Assessing the Impact of Emission Reductions on Surface O3 and PM2.5 in India

The rapid industrialization and urbanization across South Asia in recent years have driven significant increases in surface ozone (O₃) and fine particulate matter (PM₂.₅) concentrations, posing serious environmental and public health challenges. This study investigates the potential of precursor emission reductions in mitigating surface O₃ and PM₂.₅ levels over the Indian subcontinent, with a focus on the pre-monsoon season. Using the WRF-Chem model, we applied two chemical mechanisms: MOZCART, representing a simpler approach, and MOZART-MOSAIC, incorporating more complex gas-phase and aerosol interactions.

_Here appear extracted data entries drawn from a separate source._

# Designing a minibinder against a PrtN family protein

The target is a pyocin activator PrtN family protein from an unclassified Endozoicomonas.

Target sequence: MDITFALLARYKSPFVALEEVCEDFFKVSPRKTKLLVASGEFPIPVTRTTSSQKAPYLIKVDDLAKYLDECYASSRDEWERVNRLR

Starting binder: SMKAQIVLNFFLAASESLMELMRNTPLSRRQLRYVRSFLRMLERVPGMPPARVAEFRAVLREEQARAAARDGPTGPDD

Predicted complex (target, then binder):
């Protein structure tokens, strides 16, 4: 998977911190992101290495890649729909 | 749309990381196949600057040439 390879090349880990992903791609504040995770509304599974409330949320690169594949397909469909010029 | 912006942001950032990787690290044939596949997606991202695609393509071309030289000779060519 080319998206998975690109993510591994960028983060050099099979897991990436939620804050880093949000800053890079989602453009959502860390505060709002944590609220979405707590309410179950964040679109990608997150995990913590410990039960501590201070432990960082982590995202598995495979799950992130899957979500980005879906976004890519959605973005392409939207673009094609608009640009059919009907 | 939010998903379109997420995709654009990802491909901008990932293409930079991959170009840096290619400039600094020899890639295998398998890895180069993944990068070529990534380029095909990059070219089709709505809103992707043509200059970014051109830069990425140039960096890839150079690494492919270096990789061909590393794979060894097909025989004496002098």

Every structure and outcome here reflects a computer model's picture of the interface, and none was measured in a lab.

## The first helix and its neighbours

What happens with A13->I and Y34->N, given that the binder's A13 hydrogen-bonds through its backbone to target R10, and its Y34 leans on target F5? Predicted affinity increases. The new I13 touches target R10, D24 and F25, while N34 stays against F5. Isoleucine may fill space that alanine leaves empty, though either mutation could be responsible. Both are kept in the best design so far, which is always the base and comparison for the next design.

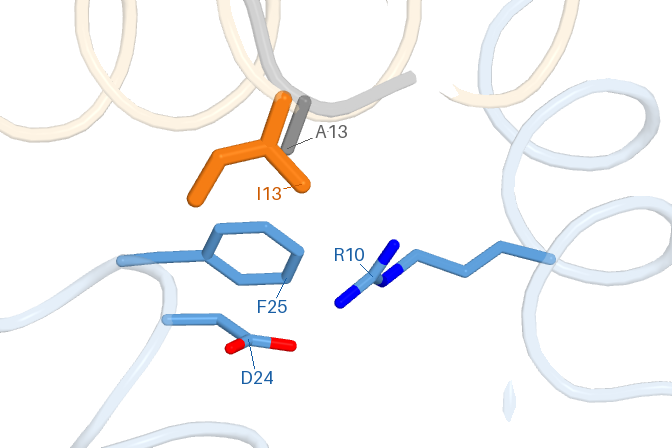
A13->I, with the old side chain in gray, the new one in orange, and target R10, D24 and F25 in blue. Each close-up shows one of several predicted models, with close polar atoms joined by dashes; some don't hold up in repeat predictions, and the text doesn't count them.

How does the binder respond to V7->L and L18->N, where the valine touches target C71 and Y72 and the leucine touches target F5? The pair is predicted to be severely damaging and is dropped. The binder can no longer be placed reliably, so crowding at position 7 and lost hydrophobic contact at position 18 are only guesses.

Through a series of sensitivity experiments, we analysed the effects of a 50% reduction in key precursors—nitrogen oxides (NOₓ), volatile organic compounds (VOCs), carbon monoxide (CO), methane (CH₄), and their combined reductions. The results revealed distinct responses to emission reductions. For surface O₃, MOZCART mechanism showed substantial reductions (~ 8 ppbv) in northern India under curtailed NOₓ emission, highlighting dominant role of NO_x in O₃ production in this region. In contrast, VOC and CO reductions had limited impacts on O₃ levels (~5 ppbv), suggesting a VOC-limited regime in certain areas. The MOZART-MOSAIC mechanism provided deeper insights, revealing substantial PM₂.₅ reductions (~3 ug/m³) under combined precursor reductions, emphasizing the intricate coupling between gas-phase and particulate chemistry.

Further analysis of diurnal and nocturnal variations highlighted differences in chemical dynamics between the two mechanisms. MOZCART indicated an increase in daytime O₃ levels (~ 8 ppbv) under combined precursor reductions, likely due to shifts in photochemical regimes, whereas MOZART-MOSAIC exhibited nighttime O₃ reductions (~ 4 ppbv) driven by changes in nocturnal chemical pathways.

This study underscores the critical importance of multi-pollutant emission reductions to achieve meaningful improvements in surface O₃ and PM₂.₅ levels. It also highlights the complex and region-specific interactions between atmospheric precursors, emphasizing the need for integrated and holistic approaches to air quality management in South Asia.